November’s Selected Price Indices, also out this week, cover about 45% of the Consumers Price Index. The overall balance of the various prices on offer was a touch firmer than we might have expected (particularly a 11% monthly jump in domestic airfares), but not enough to alter our CPI inflation forecast for the final quarter of the year.
Our pick for fourth quarter CPI (released 22 Jan) remains at 0.6% for the quarter, or 2.3% in annual inflation terms. Further ahead, there’s a tonne of balls in the air – the falling NZ dollar, stubborn pricing intentions, falling wage inflation, tariffs? – but our core forecasts have annual inflation holding around this rate for most of 2025.

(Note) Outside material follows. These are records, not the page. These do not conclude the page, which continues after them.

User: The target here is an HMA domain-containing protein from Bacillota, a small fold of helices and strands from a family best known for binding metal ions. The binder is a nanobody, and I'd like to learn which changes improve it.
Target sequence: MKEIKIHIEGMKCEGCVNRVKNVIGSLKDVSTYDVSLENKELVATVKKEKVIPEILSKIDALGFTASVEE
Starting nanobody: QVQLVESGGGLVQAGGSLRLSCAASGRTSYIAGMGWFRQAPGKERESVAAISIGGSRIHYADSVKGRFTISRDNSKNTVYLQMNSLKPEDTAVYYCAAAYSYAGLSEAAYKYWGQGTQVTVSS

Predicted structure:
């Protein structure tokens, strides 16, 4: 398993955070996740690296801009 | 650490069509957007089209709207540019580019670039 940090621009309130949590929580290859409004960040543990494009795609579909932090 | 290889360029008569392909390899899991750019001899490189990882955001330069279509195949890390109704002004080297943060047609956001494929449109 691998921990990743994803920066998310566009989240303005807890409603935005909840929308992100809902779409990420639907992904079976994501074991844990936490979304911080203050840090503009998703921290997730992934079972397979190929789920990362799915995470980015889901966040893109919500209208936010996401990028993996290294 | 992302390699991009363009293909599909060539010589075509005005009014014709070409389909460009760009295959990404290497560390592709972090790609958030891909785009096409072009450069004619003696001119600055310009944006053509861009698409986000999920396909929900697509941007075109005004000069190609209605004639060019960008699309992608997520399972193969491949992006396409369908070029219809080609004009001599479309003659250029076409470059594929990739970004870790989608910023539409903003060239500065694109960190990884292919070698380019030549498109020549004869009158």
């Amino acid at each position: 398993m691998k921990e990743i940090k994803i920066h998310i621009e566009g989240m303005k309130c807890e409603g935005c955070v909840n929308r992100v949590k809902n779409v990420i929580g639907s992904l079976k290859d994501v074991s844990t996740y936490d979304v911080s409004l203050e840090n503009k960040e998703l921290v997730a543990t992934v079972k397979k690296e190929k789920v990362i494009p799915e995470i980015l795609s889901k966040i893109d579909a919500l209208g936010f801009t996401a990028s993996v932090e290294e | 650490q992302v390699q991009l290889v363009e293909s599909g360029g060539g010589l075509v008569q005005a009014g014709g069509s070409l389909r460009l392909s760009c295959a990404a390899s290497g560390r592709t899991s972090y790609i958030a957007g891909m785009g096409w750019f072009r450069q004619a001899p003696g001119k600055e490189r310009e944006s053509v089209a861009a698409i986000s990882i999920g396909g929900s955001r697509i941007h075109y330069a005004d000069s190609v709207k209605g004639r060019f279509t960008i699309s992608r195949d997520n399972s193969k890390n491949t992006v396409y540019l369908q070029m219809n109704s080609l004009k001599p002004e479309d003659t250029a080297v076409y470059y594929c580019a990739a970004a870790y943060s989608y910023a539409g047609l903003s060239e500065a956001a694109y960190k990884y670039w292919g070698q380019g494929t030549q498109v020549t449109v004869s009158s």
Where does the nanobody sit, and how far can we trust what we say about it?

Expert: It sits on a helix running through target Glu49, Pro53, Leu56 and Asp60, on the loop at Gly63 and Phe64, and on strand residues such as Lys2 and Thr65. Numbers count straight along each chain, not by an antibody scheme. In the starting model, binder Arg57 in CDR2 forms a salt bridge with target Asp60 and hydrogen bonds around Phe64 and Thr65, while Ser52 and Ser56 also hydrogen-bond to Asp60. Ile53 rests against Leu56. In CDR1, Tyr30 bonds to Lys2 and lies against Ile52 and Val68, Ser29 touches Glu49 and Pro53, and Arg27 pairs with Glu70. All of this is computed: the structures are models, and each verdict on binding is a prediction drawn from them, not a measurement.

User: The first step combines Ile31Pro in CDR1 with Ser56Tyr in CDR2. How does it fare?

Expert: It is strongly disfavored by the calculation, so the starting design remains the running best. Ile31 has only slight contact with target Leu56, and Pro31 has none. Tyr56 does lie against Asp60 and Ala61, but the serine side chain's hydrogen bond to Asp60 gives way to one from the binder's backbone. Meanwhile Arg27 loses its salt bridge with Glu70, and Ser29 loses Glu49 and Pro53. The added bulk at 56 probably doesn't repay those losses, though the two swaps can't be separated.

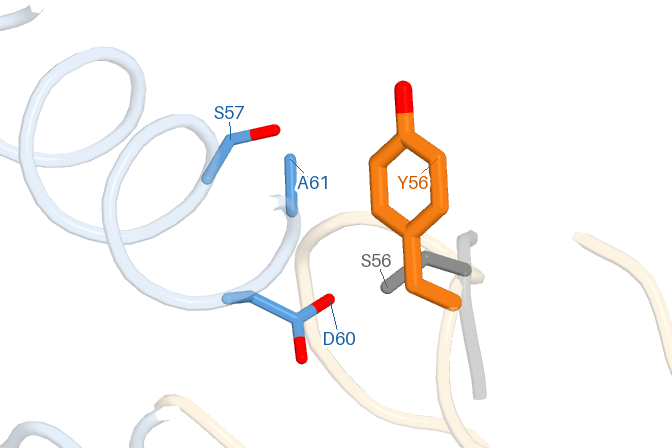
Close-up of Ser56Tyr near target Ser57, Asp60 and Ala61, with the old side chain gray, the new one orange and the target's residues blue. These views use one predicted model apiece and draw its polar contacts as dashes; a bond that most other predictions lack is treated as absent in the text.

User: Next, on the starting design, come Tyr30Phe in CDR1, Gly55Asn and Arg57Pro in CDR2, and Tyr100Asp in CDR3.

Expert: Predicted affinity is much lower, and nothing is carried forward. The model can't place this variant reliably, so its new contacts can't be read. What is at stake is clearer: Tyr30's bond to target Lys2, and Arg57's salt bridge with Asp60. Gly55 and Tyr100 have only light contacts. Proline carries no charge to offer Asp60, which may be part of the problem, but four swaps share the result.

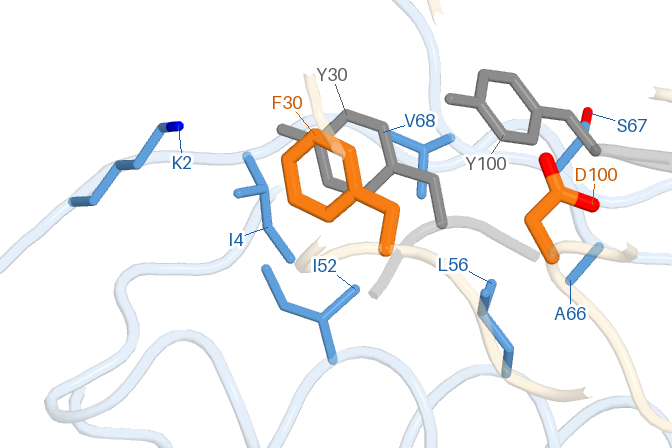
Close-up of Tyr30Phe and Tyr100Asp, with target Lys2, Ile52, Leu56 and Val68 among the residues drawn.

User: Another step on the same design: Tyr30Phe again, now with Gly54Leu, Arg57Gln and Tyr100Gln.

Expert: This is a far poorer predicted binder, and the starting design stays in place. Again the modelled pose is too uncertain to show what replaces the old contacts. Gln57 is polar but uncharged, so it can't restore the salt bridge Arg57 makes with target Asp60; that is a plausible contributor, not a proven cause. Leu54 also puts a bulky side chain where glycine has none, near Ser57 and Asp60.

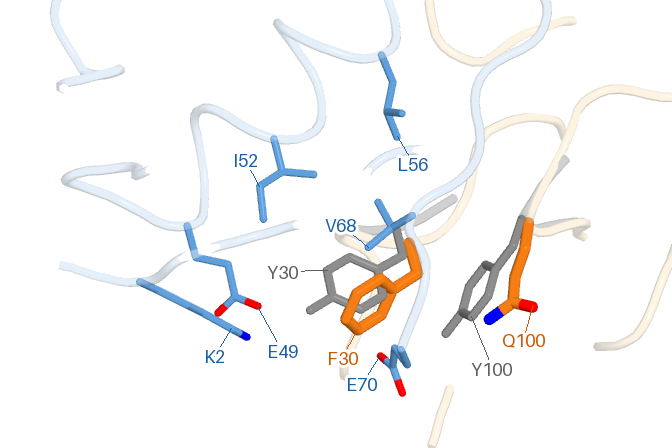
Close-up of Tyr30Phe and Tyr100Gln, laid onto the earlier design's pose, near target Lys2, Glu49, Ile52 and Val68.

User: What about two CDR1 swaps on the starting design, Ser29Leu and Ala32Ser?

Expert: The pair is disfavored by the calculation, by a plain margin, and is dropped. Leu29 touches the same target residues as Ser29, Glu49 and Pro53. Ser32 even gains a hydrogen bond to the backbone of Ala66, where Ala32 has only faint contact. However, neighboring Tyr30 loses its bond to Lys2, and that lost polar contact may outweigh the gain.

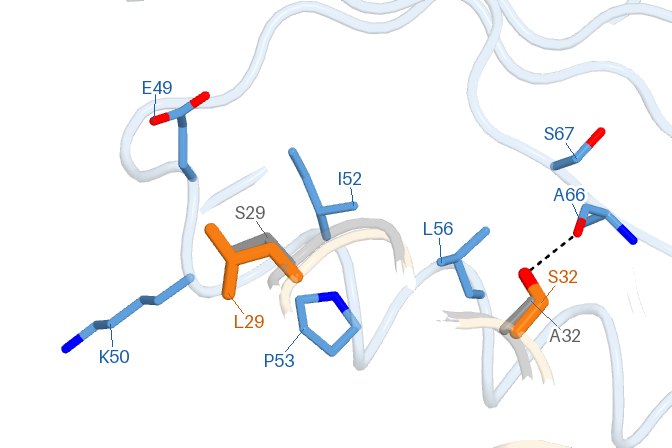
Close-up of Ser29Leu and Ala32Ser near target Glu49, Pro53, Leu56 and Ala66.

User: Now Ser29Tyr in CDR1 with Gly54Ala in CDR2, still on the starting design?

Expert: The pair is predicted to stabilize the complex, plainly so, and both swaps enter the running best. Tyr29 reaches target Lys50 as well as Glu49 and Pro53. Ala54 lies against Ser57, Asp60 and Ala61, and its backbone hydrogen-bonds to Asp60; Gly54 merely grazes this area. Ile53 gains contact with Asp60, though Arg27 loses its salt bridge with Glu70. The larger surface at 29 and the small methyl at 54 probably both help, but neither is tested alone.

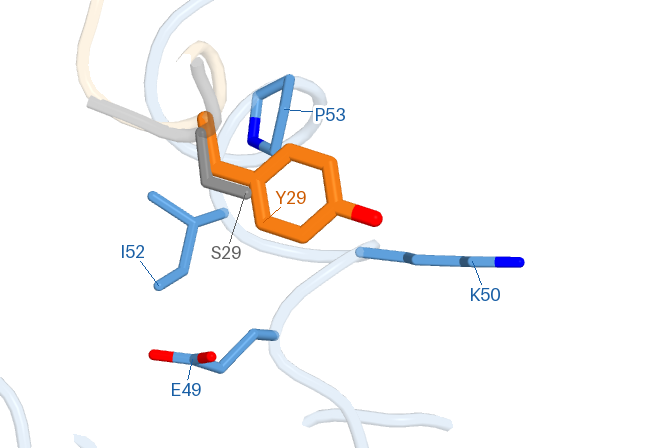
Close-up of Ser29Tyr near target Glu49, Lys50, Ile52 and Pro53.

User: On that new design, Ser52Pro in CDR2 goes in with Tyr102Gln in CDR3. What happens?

Expectations of close-to-target inflation, alongside stifled economy momentum, means we remain comfortable with our below-consensus view the Official Cash Rate will fall to a low of 2.75% next year. Wednesday’s news of a more stimulatory fiscal stance (in the year to June), amid the more general deterioration in the deficit outlook, hasn’t affected this view.
It bears repeating that uncertainty around all of this remains stratospheric as we await the return of Trump to the White House in the New Year as well as some heavy-hitting local data updates. Nevertheless, and in the meantime, we continue to expect downward pressure on particularly shorter-dated mortgage rates to remain.
Finally, and on a lighter note, we bid you a festive summer season in the knowledge that BBQ cost inflation remains well contained.
A cursory selection of ingredients (chart below) from the Selected Price Indices already mentioned shows a large BBQ can be laid on for a little under 3% more than this time last year*. Amongst the components we’ve included, the largest annual cost increase has been for butter (49%), while the price of onions has fallen by the most (-41%).
In the context of the steep food price increases since 2020, the estimated 14% increase in the cost of a BBQ meal over that time has notably undershot both the 24% lift in more general food prices, and the 22% increase in aggregate (CPI) consumer prices.
All the best for 2025.
*Results sensitive to preferences on ingredient selection!